BEGIN ENTRIES PROVIDED

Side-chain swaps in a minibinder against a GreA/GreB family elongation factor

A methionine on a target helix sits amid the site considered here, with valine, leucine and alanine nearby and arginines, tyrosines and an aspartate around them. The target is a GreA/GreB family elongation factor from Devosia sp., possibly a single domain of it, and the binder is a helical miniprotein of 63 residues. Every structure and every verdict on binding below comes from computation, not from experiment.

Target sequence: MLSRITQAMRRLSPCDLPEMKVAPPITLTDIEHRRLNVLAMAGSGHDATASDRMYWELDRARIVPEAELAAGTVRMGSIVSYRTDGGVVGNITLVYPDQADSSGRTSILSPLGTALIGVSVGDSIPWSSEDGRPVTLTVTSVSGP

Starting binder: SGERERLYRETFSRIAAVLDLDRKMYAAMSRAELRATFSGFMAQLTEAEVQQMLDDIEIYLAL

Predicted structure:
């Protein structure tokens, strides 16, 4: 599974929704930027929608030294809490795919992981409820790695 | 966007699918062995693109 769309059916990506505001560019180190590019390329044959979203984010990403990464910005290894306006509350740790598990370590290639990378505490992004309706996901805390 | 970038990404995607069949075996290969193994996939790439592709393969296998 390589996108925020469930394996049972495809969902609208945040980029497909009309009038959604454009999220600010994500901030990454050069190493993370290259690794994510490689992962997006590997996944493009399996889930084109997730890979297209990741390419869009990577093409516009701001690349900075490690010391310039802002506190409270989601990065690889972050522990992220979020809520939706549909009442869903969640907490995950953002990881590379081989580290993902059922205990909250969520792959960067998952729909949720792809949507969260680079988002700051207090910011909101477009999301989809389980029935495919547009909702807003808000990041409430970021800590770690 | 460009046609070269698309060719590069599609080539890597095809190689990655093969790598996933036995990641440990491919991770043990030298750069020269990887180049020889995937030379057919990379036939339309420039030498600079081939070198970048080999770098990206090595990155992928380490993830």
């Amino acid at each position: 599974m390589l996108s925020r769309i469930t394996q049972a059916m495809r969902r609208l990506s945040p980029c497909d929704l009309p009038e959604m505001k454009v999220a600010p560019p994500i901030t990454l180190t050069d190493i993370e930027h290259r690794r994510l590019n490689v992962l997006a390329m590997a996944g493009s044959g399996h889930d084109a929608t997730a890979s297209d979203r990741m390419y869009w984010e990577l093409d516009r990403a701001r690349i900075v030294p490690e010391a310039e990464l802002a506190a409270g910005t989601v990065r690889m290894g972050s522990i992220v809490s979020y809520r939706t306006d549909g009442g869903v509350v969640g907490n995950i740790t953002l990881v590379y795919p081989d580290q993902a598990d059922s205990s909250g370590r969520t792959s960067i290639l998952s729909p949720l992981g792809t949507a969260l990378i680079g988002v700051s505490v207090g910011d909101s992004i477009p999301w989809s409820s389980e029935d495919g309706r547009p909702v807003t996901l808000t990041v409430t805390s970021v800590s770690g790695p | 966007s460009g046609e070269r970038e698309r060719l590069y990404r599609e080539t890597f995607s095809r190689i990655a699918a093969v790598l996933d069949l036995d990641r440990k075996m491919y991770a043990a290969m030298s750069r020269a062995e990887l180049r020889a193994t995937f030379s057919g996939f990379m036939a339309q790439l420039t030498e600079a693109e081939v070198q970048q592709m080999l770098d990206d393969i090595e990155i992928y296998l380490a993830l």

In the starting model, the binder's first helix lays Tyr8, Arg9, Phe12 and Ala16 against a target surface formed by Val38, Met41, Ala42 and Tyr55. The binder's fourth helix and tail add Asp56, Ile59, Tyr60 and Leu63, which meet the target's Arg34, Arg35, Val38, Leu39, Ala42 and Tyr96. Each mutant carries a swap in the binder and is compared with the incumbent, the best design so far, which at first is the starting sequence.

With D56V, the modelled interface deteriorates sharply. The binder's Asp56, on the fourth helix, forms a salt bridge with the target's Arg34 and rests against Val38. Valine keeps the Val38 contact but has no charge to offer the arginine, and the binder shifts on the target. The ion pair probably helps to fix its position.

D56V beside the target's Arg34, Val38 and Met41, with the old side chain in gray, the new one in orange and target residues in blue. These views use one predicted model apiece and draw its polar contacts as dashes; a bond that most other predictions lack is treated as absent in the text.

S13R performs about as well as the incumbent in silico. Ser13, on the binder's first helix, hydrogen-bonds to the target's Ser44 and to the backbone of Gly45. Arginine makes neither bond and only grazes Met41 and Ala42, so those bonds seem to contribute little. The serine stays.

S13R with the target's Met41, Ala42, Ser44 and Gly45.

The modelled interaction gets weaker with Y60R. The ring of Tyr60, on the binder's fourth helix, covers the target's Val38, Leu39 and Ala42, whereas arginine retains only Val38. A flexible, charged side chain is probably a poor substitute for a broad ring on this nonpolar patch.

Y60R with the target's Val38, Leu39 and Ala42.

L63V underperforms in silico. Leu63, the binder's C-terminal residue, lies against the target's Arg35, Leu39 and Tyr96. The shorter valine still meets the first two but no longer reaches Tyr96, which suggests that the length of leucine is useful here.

END ENTRIES PROVIDED
BEGIN ENTRIES PROVIDED

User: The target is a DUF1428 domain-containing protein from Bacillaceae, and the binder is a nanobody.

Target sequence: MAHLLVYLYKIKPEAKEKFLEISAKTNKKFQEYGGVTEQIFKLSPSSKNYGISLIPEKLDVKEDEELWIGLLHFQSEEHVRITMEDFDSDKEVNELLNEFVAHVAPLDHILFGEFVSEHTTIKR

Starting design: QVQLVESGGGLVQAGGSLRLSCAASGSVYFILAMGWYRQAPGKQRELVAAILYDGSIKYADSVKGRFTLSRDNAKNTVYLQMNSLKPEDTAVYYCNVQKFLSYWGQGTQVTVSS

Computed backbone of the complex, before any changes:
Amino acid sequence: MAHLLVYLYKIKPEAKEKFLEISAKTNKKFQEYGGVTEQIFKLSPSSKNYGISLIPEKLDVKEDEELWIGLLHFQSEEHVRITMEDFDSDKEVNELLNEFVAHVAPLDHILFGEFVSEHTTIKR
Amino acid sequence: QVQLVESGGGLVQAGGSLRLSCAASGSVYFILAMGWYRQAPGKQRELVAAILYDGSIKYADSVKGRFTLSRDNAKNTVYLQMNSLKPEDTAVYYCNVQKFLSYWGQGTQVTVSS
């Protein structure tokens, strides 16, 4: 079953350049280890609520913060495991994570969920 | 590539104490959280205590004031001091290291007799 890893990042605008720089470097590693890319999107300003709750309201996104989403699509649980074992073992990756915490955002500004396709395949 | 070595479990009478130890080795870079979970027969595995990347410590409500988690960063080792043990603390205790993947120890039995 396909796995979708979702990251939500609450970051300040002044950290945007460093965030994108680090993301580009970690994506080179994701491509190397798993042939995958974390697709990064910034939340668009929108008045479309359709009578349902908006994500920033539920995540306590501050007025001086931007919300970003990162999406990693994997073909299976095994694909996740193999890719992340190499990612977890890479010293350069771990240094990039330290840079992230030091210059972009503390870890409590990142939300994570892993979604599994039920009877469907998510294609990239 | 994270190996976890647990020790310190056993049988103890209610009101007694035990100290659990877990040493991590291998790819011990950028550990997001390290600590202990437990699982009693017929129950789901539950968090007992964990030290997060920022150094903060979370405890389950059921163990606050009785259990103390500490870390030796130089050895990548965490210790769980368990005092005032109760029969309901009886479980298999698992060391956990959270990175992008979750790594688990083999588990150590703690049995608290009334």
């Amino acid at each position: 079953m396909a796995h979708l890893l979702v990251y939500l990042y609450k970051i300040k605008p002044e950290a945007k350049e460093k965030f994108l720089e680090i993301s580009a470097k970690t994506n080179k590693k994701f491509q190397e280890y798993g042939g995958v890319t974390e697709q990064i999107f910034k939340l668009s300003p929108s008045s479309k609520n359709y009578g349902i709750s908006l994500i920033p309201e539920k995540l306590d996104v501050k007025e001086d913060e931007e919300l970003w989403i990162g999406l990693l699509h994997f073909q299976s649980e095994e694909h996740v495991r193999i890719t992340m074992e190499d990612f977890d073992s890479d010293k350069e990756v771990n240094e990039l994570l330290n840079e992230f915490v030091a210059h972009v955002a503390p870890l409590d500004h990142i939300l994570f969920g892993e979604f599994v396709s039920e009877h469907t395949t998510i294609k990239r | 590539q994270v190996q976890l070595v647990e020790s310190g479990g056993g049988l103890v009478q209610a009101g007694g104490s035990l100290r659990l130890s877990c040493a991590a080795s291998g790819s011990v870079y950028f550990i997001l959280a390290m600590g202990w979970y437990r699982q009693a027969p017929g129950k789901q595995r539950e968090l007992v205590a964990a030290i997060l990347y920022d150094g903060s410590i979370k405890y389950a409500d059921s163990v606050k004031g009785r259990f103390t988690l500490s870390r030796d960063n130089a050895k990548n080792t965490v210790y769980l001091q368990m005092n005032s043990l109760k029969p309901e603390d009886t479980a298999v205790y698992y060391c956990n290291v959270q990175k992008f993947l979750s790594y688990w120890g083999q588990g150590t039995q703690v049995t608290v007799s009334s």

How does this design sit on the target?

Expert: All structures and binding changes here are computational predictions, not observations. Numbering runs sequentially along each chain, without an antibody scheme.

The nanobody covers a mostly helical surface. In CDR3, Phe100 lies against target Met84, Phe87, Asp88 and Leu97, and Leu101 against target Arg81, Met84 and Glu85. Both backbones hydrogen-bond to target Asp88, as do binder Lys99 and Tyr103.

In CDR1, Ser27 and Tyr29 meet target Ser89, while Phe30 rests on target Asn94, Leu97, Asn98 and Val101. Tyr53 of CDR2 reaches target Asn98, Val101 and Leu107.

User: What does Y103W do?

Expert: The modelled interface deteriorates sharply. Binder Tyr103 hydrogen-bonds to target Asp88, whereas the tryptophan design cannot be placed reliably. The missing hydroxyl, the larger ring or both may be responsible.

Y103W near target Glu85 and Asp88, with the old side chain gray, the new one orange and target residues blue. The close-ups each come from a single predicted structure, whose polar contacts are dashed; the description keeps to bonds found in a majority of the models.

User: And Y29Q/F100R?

END ENTRIES PROVIDED
BEGIN ENTRIES PROVIDED

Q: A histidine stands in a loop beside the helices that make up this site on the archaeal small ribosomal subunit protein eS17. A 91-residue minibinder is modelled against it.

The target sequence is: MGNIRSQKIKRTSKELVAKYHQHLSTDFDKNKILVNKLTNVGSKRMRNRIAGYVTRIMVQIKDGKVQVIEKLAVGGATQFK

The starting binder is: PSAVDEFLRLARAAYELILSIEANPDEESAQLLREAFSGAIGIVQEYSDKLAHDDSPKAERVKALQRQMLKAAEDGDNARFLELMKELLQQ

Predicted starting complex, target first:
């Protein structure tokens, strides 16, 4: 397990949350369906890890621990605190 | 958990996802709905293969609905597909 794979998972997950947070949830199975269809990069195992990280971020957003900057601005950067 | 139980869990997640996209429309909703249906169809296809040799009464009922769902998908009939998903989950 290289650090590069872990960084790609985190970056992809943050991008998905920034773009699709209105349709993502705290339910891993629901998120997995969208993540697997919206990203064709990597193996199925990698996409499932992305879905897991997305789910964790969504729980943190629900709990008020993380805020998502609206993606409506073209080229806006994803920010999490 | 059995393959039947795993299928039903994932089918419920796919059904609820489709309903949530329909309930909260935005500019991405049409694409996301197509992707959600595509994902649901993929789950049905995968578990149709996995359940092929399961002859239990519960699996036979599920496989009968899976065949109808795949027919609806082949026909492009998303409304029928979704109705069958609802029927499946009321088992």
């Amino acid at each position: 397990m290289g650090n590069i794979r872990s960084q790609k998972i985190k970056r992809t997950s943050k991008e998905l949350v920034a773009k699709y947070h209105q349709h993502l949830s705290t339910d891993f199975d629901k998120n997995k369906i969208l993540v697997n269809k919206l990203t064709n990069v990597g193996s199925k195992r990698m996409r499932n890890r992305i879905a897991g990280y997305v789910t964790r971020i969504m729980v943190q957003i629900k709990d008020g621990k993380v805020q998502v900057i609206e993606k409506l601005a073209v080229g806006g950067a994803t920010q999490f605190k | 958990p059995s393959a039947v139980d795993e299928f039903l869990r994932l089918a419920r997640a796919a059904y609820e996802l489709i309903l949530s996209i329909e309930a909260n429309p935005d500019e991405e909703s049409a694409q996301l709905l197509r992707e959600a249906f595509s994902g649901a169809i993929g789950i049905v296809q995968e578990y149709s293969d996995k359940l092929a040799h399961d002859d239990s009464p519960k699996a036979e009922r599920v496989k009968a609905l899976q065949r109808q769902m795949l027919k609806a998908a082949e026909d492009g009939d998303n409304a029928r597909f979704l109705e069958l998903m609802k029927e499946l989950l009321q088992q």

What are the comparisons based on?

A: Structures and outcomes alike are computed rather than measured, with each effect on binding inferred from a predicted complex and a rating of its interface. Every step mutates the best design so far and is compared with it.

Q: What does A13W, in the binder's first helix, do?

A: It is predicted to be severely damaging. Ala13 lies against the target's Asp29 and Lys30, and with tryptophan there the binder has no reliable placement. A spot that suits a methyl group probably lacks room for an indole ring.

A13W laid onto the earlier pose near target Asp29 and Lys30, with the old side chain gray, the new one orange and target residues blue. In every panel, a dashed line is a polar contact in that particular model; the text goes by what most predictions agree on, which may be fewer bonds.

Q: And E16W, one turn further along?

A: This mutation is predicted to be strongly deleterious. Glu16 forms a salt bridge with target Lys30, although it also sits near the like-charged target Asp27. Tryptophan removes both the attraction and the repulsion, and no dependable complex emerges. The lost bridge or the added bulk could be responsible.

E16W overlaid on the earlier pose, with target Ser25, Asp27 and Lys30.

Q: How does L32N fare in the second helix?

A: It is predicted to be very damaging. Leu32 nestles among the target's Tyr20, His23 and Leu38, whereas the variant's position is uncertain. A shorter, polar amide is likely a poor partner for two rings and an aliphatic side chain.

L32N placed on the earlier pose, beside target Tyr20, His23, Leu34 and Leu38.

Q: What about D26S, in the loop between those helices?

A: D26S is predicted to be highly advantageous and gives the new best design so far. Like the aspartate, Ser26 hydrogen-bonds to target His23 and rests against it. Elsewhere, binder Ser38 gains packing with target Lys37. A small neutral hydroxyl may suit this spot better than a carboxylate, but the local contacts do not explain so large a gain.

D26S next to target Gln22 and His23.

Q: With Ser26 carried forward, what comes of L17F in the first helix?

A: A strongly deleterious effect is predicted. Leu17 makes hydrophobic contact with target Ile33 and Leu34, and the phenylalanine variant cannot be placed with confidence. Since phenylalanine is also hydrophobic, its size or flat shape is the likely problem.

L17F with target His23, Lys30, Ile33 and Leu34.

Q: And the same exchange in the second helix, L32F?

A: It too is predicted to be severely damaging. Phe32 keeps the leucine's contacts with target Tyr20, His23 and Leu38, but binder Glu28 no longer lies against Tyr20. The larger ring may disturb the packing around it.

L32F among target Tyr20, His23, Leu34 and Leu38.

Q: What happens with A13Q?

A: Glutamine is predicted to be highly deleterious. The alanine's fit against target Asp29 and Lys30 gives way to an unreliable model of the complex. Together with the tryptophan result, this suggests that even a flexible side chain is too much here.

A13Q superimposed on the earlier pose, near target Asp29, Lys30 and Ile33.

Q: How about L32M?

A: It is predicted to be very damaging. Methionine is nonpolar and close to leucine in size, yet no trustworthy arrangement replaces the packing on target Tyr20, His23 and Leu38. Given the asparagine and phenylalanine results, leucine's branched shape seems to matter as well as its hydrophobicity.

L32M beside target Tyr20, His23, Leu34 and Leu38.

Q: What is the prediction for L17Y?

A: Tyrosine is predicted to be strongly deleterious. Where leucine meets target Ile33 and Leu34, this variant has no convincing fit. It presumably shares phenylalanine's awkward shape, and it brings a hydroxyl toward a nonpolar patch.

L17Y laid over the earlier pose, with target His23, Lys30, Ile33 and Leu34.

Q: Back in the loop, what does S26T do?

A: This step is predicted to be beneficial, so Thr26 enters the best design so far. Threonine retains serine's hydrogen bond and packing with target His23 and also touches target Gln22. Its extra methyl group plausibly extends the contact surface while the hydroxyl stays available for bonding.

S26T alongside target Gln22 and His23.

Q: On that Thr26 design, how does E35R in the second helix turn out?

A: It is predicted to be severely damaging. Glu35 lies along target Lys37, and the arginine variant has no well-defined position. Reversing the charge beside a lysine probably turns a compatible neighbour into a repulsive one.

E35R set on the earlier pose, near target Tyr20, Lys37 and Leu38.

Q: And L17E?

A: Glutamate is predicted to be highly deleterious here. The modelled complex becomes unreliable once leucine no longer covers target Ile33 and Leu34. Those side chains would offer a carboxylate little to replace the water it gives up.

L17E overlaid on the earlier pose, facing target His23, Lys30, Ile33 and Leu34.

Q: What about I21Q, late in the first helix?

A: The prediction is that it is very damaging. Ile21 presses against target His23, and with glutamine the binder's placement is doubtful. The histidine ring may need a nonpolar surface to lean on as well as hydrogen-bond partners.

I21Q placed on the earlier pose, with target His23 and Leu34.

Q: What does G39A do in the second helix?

END ENTRIES PROVIDED

TASK PROMPT — Which lines in the records above contain the word "User"? Return each of them.

RESULT FOR THIS TASK —
User: The target is a DUF1428 domain-containing protein from Bacillaceae, and the binder is a nanobody.
User: What does Y103W do?
User: And Y29Q/F100R?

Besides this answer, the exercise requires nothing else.